On the second morning of the seminar, Fred presented some of his research on the cultural and material roles of water in nineteenth-century Guyanese plantation slavery. Part of a joint project between the Wilberforce Institute and the new Centre for Water Cultures at the University of Hull’s Energy and Environment Institute, Fred’s PhD explores how the natural and man-made hydrology of South America’s Guiana coast influenced the development of slavery in the area and was in turn influenced by the planters’ desire to bend the environment to their own extractive ends. Using a cache of judicial records from the first few decades of the nineteenth century Fred sought to show how enslaved people negotiated their existence in this watery world, adapting to life in constant proximity to rivers, canals, and the Caribbean Sea in surprising and under-studied ways. Case studies included the desire of enslaved watermen on Guyana’s rivers to assert their position of relative privilege wherever they could; a free sailor’s struggle to regain his freedom after being deceived and enslaved; and the secret, dangerous rituals performed to secure the intercession of a powerful water-spirit.

A nineteenth-century map revealing the extent of hydrological infrastructure in the British colony of Demerara on the northern coast of South America. A contemporary observer described each plantation as ‘a complete island within itself, and dammed on all sides’ (Image: Detail from Alexander Gordon, ‘Plan of the Government Lands in the Colony of Demerara’, 1823, The National Archives, MR 1/941)

In spite of the broad range of topics discussed at the conference, spanning the entire globe and over six hundred years of history, several major themes emerged. These included a more complicated relationship between the concepts of ‘freedom’ and ‘slavery’ than the simple binary to which they are often reduced, with an array of subtle distinctions, hierarchies, and sub-categories instead suggesting a continuum of constant negotiation between the two.

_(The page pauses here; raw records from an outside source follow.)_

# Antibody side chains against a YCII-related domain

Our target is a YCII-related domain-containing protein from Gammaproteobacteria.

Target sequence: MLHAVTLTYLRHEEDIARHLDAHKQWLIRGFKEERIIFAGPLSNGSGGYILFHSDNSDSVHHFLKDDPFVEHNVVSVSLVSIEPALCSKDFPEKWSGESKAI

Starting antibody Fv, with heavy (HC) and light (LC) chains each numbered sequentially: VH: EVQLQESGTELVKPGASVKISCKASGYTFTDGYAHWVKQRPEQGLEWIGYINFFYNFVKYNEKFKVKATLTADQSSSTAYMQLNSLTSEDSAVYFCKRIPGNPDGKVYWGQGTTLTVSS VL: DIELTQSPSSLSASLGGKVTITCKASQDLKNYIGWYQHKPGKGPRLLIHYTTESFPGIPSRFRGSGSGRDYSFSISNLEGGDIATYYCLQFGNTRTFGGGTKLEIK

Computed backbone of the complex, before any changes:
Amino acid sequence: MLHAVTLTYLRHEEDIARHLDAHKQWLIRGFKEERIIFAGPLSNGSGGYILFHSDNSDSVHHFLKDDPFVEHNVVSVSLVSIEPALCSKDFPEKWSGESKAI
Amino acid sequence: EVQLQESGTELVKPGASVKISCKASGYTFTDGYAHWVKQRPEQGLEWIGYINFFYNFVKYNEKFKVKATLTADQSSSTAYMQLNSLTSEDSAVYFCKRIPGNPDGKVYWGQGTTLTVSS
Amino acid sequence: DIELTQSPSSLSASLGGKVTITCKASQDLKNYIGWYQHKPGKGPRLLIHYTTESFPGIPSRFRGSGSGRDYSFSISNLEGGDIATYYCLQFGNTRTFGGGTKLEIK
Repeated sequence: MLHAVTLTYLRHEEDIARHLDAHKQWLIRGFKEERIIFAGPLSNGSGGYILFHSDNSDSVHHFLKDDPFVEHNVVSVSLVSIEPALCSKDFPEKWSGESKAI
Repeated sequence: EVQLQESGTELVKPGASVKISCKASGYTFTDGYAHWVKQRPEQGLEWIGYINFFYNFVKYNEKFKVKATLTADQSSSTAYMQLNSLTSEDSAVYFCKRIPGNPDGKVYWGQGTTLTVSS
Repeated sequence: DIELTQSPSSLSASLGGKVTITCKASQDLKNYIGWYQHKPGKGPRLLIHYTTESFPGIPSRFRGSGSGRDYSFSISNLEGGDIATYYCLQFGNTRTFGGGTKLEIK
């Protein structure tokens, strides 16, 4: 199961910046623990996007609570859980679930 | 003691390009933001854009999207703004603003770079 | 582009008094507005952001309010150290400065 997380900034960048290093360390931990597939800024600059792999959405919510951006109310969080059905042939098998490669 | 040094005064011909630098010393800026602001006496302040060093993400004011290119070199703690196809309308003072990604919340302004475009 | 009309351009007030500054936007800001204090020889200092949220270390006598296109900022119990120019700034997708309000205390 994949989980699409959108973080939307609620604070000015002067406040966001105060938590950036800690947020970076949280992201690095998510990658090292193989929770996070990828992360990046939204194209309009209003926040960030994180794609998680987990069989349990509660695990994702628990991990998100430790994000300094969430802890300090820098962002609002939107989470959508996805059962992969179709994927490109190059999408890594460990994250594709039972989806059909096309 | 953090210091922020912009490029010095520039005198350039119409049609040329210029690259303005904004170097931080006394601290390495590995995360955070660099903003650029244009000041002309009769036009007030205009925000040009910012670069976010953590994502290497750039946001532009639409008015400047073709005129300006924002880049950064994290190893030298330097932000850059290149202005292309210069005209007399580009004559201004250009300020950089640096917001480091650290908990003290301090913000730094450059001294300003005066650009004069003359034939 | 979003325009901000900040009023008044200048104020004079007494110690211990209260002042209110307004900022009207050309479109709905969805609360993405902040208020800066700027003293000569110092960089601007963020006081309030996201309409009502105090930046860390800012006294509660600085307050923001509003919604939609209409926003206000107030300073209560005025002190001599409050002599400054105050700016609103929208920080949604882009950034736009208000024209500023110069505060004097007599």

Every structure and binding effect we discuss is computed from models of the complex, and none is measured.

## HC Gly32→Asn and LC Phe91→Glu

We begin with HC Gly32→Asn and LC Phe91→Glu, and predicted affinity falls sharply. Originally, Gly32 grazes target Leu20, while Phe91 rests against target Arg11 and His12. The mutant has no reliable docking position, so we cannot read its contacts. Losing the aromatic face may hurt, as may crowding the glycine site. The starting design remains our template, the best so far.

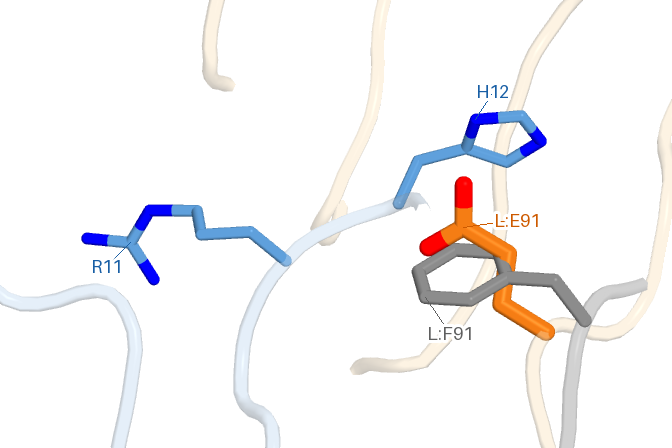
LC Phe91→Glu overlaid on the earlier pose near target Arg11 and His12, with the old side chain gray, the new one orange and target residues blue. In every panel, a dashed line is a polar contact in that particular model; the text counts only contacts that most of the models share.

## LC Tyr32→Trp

In addition, consistent areas of focus between the papers included the ‘veil’ cast over the legacy of slavery in superficially non-slaveholding polities like eighteenth-century Hamburg and Bremen, and the role of water in both micro- and macrohistorical perspective as both a conduit for symbolic/religious meanings and the basis of vast continental empires.

We are both extremely grateful for the opportunity to present and receive feedback on our work in such a collegiate environment, and would like to extend our thanks to Damian Pargas for organising the seminar as well as to all of the other participants and panel chairs for enabling such productive discussions.